### YOUR TASK
For the entries that follow, report how many lines include the word "hydroxyl" and add nothing.

[SUPPLIED DATA — start]

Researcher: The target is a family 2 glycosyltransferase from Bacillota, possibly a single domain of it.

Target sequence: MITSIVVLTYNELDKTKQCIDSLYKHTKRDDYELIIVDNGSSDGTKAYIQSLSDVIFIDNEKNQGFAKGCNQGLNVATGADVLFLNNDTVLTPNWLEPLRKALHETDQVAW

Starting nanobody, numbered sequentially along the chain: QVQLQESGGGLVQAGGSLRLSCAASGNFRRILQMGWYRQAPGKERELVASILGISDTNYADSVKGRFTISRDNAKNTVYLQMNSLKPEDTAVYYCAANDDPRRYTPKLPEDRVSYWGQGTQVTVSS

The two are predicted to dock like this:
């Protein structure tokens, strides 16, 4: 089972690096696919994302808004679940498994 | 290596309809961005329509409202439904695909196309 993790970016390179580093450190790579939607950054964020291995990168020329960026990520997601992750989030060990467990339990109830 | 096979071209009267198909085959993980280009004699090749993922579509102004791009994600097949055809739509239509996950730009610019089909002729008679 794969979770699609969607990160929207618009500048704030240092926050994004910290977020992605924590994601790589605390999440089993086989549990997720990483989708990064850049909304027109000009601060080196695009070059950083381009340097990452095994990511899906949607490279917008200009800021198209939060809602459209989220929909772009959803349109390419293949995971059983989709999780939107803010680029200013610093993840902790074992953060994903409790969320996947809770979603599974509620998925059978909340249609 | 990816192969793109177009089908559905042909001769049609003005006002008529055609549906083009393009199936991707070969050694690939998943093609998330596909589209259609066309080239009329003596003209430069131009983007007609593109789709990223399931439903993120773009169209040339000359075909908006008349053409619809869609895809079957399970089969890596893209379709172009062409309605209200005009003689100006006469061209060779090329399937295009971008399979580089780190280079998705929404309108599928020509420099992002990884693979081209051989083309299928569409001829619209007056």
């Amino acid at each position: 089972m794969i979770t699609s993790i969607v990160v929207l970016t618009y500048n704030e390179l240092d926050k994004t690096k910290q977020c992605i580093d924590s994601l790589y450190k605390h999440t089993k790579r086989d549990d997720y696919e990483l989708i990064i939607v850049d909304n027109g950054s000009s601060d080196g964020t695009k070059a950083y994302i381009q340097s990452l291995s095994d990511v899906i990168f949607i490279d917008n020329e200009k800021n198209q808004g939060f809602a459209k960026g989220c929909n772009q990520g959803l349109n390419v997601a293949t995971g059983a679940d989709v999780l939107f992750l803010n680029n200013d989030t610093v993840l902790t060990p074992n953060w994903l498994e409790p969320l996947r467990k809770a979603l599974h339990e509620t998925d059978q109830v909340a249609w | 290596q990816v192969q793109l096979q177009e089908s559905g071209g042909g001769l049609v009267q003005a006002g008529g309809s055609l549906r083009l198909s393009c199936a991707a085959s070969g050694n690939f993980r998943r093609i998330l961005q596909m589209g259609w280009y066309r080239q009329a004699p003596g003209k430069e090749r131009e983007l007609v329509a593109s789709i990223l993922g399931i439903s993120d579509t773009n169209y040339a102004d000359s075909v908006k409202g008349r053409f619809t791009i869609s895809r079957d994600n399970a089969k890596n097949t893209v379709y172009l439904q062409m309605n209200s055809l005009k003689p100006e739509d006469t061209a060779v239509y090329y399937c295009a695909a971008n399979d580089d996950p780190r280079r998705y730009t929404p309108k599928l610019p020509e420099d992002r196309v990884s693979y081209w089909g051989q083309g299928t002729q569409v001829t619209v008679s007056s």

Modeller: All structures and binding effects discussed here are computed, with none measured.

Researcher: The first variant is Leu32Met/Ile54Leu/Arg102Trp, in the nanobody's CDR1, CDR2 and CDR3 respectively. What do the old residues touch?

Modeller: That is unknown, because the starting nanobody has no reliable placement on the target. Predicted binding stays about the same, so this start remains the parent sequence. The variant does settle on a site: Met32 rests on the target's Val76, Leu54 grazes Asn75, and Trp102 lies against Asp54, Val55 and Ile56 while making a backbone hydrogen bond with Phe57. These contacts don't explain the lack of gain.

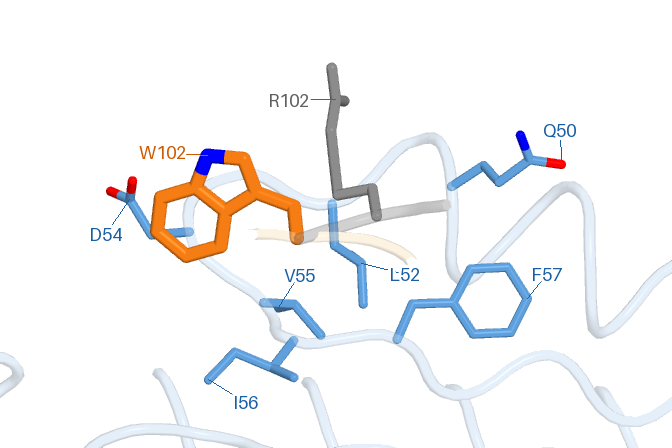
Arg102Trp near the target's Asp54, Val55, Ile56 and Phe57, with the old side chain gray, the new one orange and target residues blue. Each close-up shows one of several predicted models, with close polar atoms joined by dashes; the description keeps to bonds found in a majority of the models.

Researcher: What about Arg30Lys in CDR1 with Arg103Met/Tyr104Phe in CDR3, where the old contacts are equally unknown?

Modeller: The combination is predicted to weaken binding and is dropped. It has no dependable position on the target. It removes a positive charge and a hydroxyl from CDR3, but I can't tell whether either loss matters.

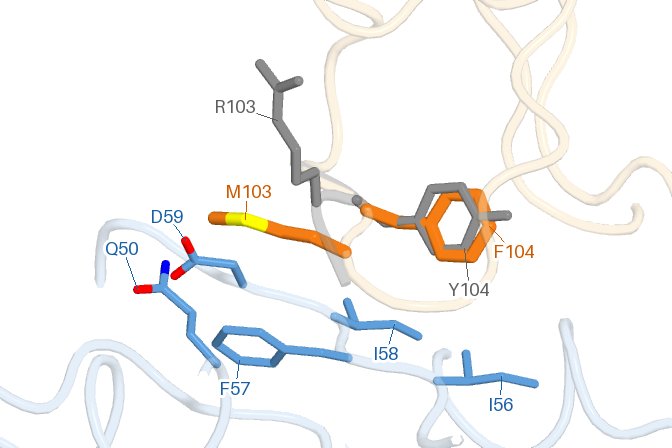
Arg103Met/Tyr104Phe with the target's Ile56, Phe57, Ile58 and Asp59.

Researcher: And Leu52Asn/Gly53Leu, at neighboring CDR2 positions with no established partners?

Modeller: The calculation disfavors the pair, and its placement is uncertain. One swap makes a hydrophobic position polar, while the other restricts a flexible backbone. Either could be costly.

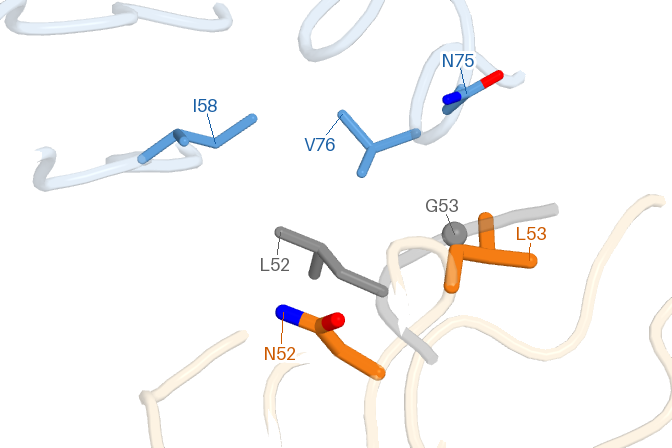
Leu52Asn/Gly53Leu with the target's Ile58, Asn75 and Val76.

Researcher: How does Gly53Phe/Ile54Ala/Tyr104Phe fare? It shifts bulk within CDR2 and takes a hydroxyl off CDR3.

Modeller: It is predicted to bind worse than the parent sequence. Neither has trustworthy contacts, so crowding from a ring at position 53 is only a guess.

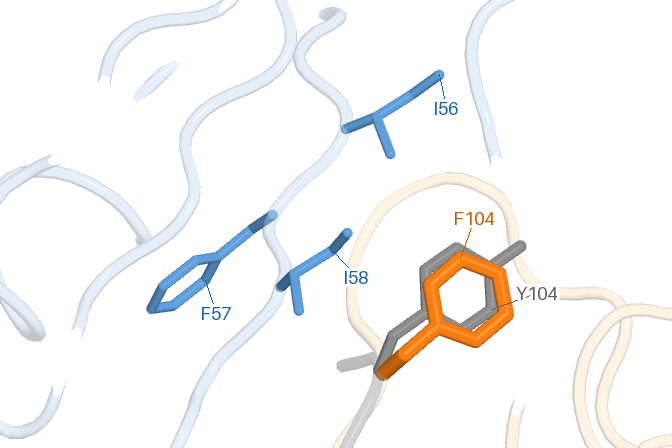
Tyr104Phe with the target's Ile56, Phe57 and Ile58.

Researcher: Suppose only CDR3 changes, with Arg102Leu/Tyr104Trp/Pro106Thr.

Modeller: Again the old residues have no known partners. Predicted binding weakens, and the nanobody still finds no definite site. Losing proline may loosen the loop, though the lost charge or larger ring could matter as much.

[SUPPLIED DATA — finish]

### RESULT OF THIS EXERCISE
2